- _Records provided_
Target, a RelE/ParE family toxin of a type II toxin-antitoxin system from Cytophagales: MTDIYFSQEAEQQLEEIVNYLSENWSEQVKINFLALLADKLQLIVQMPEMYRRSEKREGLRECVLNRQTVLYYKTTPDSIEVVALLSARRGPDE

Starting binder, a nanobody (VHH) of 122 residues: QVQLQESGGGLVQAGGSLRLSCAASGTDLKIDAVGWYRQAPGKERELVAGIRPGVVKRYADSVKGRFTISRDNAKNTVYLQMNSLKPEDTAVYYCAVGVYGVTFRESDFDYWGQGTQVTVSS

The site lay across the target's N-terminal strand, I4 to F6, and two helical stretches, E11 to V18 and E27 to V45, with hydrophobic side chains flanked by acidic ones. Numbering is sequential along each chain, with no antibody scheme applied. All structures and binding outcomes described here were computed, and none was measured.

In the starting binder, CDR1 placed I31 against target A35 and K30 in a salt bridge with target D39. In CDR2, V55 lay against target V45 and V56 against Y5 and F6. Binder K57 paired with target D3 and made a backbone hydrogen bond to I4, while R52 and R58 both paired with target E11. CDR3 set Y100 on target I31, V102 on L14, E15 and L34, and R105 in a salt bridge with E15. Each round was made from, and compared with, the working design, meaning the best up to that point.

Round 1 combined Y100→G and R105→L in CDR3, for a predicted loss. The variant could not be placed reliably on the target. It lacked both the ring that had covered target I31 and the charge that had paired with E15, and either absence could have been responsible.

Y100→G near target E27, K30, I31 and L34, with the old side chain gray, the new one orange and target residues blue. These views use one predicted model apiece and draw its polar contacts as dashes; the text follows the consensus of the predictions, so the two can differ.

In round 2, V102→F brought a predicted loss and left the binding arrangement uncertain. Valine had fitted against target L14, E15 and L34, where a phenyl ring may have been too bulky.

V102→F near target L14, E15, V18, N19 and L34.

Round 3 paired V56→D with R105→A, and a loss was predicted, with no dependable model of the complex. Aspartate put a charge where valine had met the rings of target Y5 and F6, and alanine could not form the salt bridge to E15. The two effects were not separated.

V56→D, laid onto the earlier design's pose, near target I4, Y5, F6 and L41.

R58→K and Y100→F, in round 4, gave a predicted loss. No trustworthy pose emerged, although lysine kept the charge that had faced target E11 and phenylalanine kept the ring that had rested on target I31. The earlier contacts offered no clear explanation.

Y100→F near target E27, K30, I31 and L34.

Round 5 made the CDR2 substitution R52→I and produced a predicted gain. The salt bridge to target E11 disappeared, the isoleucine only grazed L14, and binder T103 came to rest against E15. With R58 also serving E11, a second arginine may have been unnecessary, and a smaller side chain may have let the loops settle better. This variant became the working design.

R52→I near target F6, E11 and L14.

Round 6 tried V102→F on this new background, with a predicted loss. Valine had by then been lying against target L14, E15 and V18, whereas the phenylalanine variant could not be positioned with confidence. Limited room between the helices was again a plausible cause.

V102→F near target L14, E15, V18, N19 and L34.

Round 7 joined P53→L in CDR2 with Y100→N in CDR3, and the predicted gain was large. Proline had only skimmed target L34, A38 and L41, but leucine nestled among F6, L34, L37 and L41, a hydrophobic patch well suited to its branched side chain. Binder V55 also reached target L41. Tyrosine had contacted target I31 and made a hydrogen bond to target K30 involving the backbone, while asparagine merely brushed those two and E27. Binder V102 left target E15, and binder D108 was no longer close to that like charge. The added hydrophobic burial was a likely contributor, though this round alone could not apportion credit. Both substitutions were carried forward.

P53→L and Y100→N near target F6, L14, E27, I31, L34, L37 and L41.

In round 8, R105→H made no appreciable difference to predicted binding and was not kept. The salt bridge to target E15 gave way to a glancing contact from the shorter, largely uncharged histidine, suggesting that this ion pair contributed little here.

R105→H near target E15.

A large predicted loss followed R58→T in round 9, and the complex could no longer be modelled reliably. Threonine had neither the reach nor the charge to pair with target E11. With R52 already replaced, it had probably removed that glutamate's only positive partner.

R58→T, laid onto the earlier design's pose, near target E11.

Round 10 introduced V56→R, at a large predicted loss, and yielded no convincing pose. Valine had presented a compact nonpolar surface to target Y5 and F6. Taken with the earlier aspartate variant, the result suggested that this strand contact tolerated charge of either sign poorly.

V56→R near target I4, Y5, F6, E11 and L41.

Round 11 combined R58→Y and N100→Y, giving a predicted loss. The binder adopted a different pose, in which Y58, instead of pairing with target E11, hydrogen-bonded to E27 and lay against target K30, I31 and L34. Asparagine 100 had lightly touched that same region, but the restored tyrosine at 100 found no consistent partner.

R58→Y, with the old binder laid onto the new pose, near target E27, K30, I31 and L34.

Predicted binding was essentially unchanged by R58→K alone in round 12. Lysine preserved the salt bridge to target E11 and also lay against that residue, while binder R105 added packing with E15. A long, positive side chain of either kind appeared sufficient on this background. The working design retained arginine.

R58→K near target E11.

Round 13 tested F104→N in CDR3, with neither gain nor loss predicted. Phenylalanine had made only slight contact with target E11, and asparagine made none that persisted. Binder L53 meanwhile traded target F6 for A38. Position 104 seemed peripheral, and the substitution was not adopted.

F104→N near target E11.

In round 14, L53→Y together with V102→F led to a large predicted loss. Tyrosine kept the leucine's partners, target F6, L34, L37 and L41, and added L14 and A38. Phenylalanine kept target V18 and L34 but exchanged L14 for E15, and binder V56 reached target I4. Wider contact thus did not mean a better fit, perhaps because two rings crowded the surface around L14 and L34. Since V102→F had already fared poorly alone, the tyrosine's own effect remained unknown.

- _Your instructions_
Please print, exactly and with nothing else, the lines from the first line of the entries through the line containing "Starting binder, a".

- _Response to this exercise_
Target, a RelE/ParE family toxin of a type II toxin-antitoxin system from Cytophagales: MTDIYFSQEAEQQLEEIVNYLSENWSEQVKINFLALLADKLQLIVQMPEMYRRSEKREGLRECVLNRQTVLYYKTTPDSIEVVALLSARRGPDE

Starting binder, a nanobody (VHH) of 122 residues: QVQLQESGGGLVQAGGSLRLSCAASGTDLKIDAVGWYRQAPGKERELVAGIRPGVVKRYADSVKGRFTISRDNAKNTVYLQMNSLKPEDTAVYYCAVGVYGVTFRESDFDYWGQGTQVTVSS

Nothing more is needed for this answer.